## Input data:

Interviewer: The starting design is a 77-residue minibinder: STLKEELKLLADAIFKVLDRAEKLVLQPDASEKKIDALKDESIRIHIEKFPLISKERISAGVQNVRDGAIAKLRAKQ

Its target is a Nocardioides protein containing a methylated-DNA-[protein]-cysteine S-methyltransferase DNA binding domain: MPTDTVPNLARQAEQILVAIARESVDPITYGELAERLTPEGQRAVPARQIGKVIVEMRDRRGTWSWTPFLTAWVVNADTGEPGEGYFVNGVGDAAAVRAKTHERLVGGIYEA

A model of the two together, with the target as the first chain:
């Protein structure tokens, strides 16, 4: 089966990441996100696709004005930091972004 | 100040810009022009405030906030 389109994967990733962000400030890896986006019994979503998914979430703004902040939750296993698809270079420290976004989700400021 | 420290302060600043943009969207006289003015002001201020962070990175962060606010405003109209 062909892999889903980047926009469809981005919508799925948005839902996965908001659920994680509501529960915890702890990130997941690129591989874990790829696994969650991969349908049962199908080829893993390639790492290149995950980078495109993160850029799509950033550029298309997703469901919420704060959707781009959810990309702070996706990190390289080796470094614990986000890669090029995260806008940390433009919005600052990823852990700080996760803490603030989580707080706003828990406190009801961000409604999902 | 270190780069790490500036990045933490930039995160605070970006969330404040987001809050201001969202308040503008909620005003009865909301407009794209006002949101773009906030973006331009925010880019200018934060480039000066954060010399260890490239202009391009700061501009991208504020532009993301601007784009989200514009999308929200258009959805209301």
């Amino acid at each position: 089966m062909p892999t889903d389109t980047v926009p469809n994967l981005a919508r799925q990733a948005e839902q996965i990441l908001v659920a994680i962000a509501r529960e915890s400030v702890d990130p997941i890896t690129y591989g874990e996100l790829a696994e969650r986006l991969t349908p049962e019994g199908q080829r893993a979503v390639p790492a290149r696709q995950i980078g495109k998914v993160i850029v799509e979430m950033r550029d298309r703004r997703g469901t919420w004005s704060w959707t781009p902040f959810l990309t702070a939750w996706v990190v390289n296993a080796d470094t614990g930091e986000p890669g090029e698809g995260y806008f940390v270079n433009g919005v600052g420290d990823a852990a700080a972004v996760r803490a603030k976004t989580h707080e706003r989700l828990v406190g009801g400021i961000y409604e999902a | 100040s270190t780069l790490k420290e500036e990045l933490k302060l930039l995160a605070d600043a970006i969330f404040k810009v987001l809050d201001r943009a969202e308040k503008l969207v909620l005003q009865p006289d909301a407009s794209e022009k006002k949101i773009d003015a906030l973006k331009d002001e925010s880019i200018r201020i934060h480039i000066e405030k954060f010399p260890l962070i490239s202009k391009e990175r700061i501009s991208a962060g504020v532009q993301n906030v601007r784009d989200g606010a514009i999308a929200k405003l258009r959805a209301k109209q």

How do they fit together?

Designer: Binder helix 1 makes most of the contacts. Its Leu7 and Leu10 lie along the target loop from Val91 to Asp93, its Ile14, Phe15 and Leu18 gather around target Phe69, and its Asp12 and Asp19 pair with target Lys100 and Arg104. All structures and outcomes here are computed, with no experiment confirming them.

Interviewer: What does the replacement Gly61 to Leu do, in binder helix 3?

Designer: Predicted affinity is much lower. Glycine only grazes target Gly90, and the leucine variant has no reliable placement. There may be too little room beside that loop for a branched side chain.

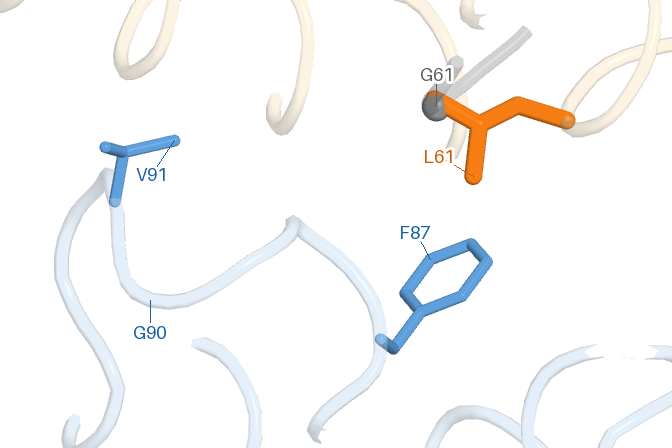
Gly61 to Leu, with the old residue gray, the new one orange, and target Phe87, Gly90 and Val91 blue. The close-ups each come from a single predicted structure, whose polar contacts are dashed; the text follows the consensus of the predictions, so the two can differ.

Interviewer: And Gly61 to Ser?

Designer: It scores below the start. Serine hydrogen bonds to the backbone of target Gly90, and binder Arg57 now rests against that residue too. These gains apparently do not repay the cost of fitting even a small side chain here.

## Aim of the task:
Copy out each line of the records where the string "contacts" appears.

## Exercise output:
Designer: Binder helix 1 makes most of the contacts. Its Leu7 and Leu10 lie along the target loop from Val91 to Asp93, its Ile14, Phe15 and Leu18 gather around target Phe69, and its Asp12 and Asp19 pair with target Lys100 and Arg104. All structures and outcomes here are computed, with no experiment confirming them.
Gly61 to Leu, with the old residue gray, the new one orange, and target Phe87, Gly90 and Val91 blue. The close-ups each come from a single predicted structure, whose polar contacts are dashed; the text follows the consensus of the predictions, so the two can differ.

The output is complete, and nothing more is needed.